What it’s like working at Sheffield Children’s whilst observing Ramadan

Sahir and Isabel eye test
04 June 2019

Sahir, Senior Orthoptist at Sheffield Children’s, explained what Ramadan is like for her.

“I observed Ramadan for 29 days – during which my routine is flipped on its head! Colleagues here were great at bearing with me in the first few days when my routine changed, but once I’ve got the routine down it’s just normal.

Adjusting to this routine for 29, 30 days maximum, can seem hard but it’s really worth it, and it’s a very good opportunity to be taught discipline, reflection and appreciate what we have.

Sahir Ali

My daily routine consisted of:

  •  Wake up at 7am
  • Go to work!
  • Each day is slightly different, some days I have clinic and see a lot of patients, another day I might be out screening in school, or it may be admin-focused. I’ve also been able to take annual leave during this time, so my working week is shorter than usual.
  • Come home and have a quick nap from about 6pm to 7.30pm
  • Start preparing food to eat after sunset which can be as late as 9.30pm – this is called Iftar (break of a fast)
  • After Iftar I visit the local mosque from 10:30pm to about midnight – this adds to the real community feel I experience during Ramadan. In our Mosque the Quran is read in full throughout the 29 days.
  • Then, I go back home and it’s time for more food (and tidying up!)
  • At 3am I get to bed, full of food and water, ready for the next day of fasting, working and reflecting

The Trust has been very understanding of my needs while observing Ramadan, which is fantastic. Observing Ramadan (and sometimes being tired) doesn’t affect my clinical judgement in the slightest (I do get sleep, just disrupted sleep!), and I have the support of my manager and my team.

Working while observing Ramadan is interesting – I find that a lot of people keep apologising for eating or drinking around me – but I keep telling them I don’t mind at all! All of my colleagues have been lovely. If they bake or bring food in for the staff room they wrap it up for me so I can take it home to eat later in the evening. It’s also been a good opportunity for us to discuss what Ramadan means to me and the wider community, and for anyone to ask questions and get a better understanding about it.

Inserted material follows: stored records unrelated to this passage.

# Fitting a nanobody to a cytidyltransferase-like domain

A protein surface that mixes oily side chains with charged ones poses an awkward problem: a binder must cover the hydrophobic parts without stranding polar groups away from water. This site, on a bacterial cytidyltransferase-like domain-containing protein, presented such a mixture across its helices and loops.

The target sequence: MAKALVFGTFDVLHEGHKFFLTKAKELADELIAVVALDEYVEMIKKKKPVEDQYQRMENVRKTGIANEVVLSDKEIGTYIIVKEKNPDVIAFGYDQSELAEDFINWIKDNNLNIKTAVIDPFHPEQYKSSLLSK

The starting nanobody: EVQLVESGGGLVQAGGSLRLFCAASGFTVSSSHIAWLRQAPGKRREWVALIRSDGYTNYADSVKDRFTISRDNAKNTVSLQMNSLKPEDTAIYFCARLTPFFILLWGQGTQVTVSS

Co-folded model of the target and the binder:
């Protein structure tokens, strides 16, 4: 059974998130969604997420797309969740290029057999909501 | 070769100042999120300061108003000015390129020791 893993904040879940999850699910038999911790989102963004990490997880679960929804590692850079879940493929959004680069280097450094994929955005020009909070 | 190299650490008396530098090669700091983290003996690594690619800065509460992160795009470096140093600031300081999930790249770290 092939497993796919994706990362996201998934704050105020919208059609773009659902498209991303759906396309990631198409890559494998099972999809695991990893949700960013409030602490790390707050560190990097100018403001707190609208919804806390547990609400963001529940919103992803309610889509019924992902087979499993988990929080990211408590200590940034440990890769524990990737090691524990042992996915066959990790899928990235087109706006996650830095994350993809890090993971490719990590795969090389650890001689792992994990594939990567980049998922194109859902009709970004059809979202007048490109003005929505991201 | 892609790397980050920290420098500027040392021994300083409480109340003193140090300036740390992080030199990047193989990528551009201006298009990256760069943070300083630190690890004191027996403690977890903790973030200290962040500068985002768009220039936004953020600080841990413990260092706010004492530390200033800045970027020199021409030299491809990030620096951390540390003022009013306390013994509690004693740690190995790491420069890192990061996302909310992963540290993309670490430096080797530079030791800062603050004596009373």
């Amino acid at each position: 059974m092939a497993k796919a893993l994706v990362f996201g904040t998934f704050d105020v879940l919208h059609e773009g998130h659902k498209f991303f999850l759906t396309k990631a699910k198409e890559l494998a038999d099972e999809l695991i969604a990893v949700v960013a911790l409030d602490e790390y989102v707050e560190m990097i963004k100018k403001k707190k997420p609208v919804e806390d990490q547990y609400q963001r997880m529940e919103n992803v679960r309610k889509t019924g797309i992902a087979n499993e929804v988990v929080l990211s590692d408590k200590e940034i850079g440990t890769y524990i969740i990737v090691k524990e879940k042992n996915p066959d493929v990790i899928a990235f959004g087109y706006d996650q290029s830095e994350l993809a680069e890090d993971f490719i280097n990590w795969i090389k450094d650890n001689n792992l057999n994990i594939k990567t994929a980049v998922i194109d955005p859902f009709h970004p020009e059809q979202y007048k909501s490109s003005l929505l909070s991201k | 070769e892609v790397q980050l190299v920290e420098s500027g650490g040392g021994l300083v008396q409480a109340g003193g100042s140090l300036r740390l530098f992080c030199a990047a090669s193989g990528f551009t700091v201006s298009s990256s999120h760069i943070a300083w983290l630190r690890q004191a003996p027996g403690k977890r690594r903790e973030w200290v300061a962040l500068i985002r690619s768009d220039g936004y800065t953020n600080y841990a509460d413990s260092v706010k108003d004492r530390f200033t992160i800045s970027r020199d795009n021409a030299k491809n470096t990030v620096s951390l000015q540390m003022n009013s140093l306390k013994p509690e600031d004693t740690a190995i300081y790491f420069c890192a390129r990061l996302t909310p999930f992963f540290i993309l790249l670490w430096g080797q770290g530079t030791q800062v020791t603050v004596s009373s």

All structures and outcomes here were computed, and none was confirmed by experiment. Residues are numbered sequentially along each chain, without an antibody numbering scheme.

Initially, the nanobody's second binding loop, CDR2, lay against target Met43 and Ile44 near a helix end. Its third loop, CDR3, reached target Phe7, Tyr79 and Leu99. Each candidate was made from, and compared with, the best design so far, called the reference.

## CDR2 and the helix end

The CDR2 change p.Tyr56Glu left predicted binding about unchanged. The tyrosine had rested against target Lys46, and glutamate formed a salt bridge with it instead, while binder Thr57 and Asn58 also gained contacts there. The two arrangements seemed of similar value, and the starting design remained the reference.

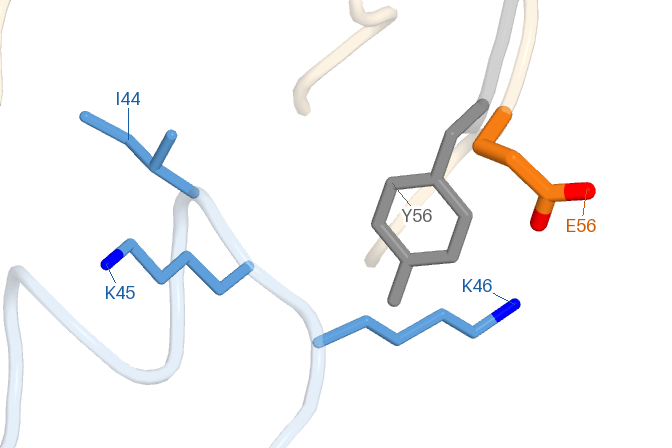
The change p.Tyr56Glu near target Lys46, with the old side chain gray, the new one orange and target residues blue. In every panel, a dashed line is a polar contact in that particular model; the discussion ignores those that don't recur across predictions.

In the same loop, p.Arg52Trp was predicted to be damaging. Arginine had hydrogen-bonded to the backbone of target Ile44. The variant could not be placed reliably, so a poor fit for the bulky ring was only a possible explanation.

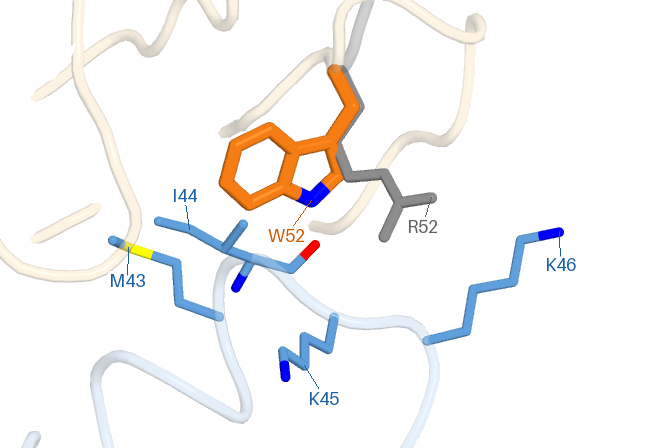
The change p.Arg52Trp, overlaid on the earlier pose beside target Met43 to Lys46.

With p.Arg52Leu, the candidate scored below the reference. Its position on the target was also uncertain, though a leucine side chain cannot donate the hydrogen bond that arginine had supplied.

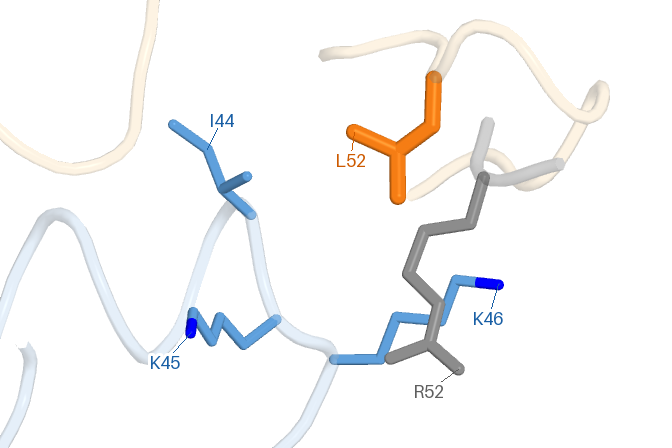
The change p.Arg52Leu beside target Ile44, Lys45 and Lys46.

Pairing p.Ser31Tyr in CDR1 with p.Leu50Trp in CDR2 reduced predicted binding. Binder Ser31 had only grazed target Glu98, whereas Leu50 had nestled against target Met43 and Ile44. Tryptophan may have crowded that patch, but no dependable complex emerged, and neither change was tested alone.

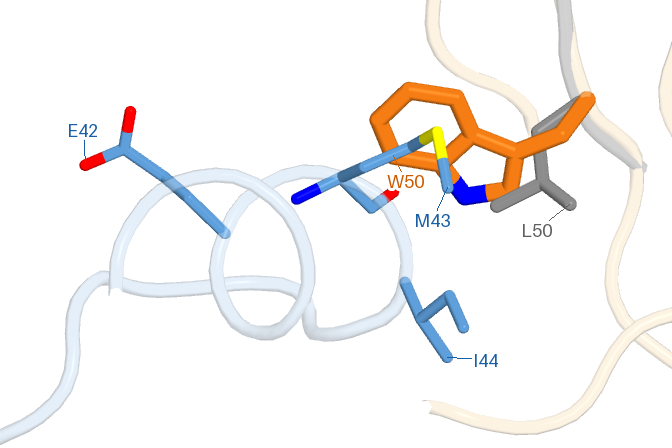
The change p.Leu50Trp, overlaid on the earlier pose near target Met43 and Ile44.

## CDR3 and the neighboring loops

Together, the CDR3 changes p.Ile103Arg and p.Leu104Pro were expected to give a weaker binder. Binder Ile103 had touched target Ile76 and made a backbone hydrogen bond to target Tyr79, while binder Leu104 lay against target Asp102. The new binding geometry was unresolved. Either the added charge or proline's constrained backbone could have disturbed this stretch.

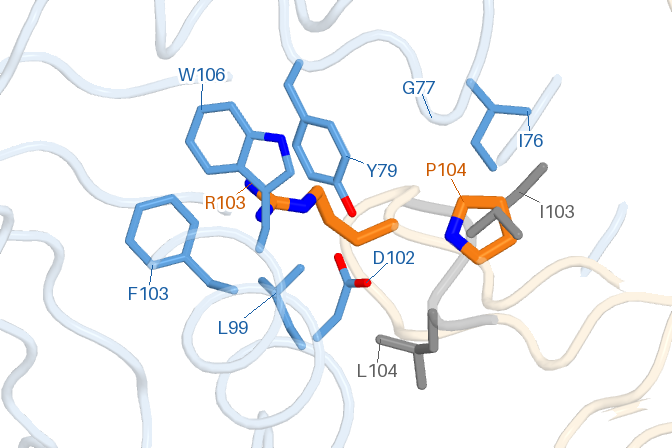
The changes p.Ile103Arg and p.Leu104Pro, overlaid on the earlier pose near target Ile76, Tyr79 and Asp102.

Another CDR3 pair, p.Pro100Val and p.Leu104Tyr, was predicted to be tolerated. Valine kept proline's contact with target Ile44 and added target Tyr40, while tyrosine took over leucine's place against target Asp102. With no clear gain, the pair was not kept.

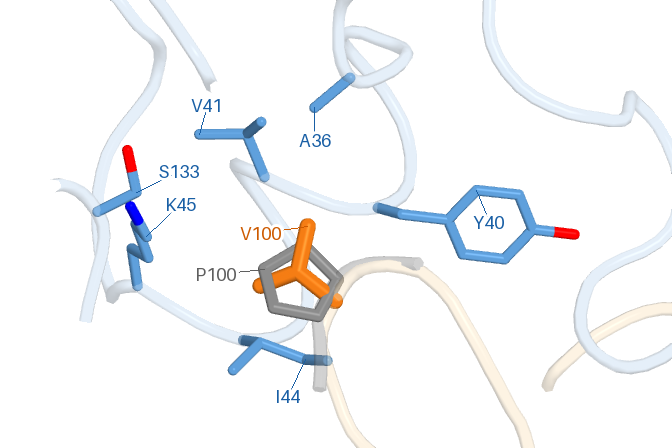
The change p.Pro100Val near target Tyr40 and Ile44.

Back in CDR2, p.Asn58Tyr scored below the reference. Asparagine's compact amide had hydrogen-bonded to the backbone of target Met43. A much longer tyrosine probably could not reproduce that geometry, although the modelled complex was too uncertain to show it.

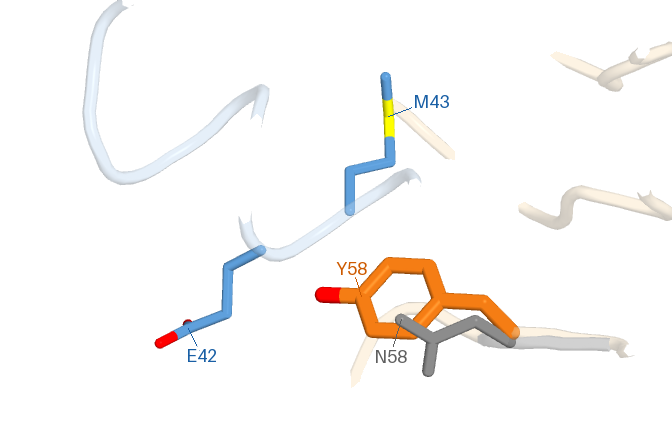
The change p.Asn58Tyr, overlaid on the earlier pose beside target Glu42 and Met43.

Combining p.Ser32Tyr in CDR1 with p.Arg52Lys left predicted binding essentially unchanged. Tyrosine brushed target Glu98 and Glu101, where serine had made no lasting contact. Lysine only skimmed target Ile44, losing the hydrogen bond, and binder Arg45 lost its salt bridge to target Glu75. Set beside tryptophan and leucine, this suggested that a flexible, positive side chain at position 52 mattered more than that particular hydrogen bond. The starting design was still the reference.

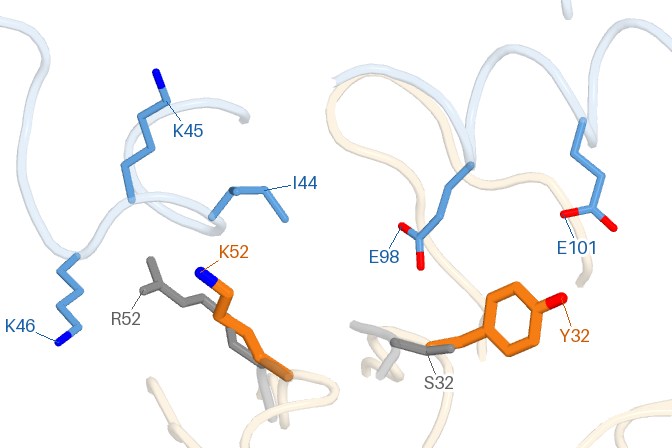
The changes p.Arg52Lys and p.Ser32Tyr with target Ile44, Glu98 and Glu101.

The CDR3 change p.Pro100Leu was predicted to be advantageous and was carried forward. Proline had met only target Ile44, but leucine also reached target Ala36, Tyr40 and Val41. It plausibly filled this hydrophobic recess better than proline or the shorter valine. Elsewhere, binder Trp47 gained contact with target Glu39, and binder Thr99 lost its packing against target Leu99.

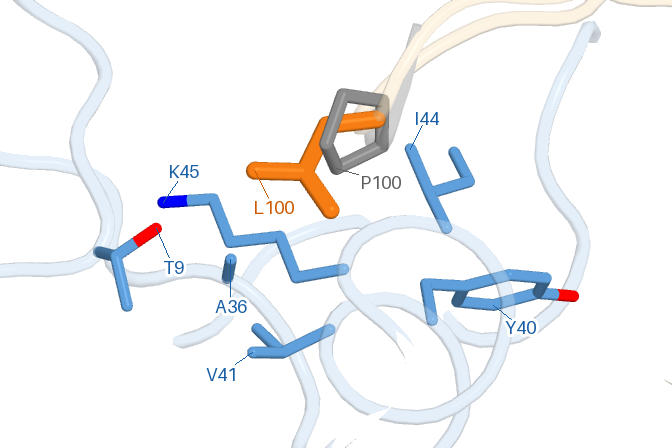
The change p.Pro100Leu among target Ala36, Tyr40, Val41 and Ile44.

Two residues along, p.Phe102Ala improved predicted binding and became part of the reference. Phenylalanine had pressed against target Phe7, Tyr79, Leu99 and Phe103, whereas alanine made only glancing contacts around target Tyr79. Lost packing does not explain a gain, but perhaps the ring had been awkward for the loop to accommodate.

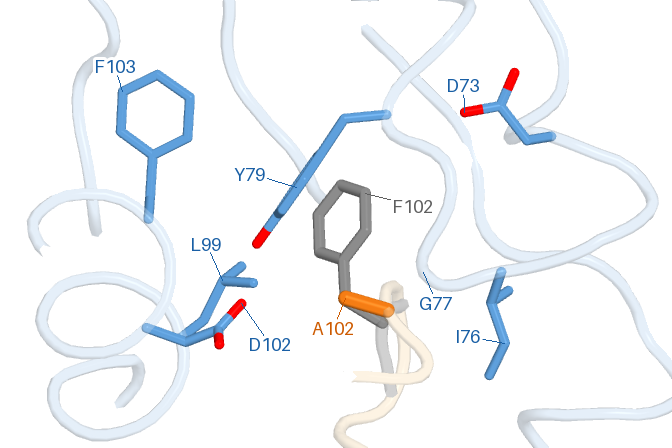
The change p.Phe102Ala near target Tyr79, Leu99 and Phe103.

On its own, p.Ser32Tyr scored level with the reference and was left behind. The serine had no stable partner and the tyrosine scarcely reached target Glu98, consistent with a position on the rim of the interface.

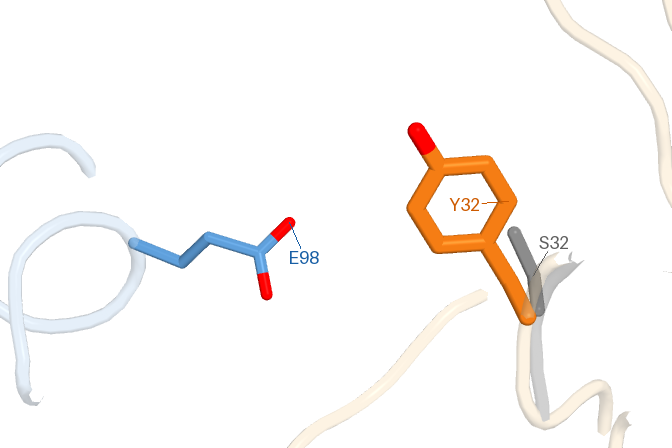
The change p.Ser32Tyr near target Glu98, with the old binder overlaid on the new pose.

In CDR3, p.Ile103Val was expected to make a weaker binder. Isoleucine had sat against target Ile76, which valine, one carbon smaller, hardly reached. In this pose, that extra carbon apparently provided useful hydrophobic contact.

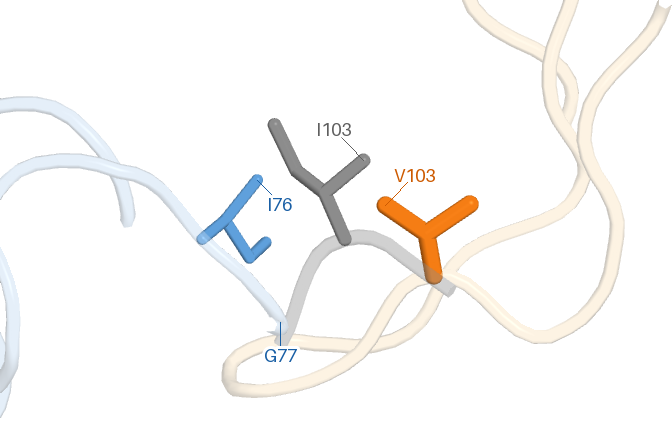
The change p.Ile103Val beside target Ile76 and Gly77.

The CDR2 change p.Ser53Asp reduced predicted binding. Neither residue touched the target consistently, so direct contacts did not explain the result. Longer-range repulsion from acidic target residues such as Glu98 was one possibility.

The prayer room at Sheffield Children’s is also a great facility. I find myself there at lunchtime and it’s a really welcoming space that I can make the most of on my breaks.

Sheffield Children’s is a great place to work which is supportive of both staff and patient families who may also be observing Ramadan. We’re mindful that they may request afternoon appointments and that parents might be a bit cranky after not eating or drinking and they’re waiting for something – we all understand it’s an important part of working towards a celebration.

Overall, Ramadan is a great experience both at home and at work and I’m really glad to share my experience with everyone. Eid Mubarak!”

 

Adam Ramzan, admin apprentice at our Northern General Outpatients, talks about his experience.Adam Ramzan outside childrens outpatients department

Adam supports with the electronic patient information systems. The team is working on moving to a paperless information system which means the team is very busy. Nonetheless, Adam says: “I don’t struggle to keep up with the fast – it’s a special time for Muslims that should bring positivity and a feeling of being closer to their religion.

“While I’ve been fasting my manager has been checking up on me. I’ve saved some annual leave for if I need to take time off too.”

“I get less sleep than usual but I don’t really feel tired, I just get through it. Sometimes I’m just tired when I get home to rest. That’s when I have another hour of sleep if I need it.” When Ramadan celebrations are over and it’s back to a normal routine, Adam says: “I do struggle to sleep for a few weeks, it takes a while to get back into a sleeping pattern.”

“I’m sad when Ramadan is over. It’s time to think and it’s about being good and trying to improve.

“We say that it’s fasting with the heart. Fasting should change your behaviour and it should be a positive experience. You’re supposed to gain something from it and to think good things about people. It’s a time when we try to give charitable donations and support our communities.Ramadan donations to the childrens hospital

When Ramadan is over we think about ways we can improve.”

Eid donations

Gift giving is also a large part of Ramadan. Muslims will give to family members and those who are in need.

On Monday, children from the Sheffield Islamic Centre Madina Masjid Trust and the Families Relief charity chose to donate gifts to the hospital. Boxes full of gifts were gladly received by our Play Team. Thank you to everyone involved in this kind donation.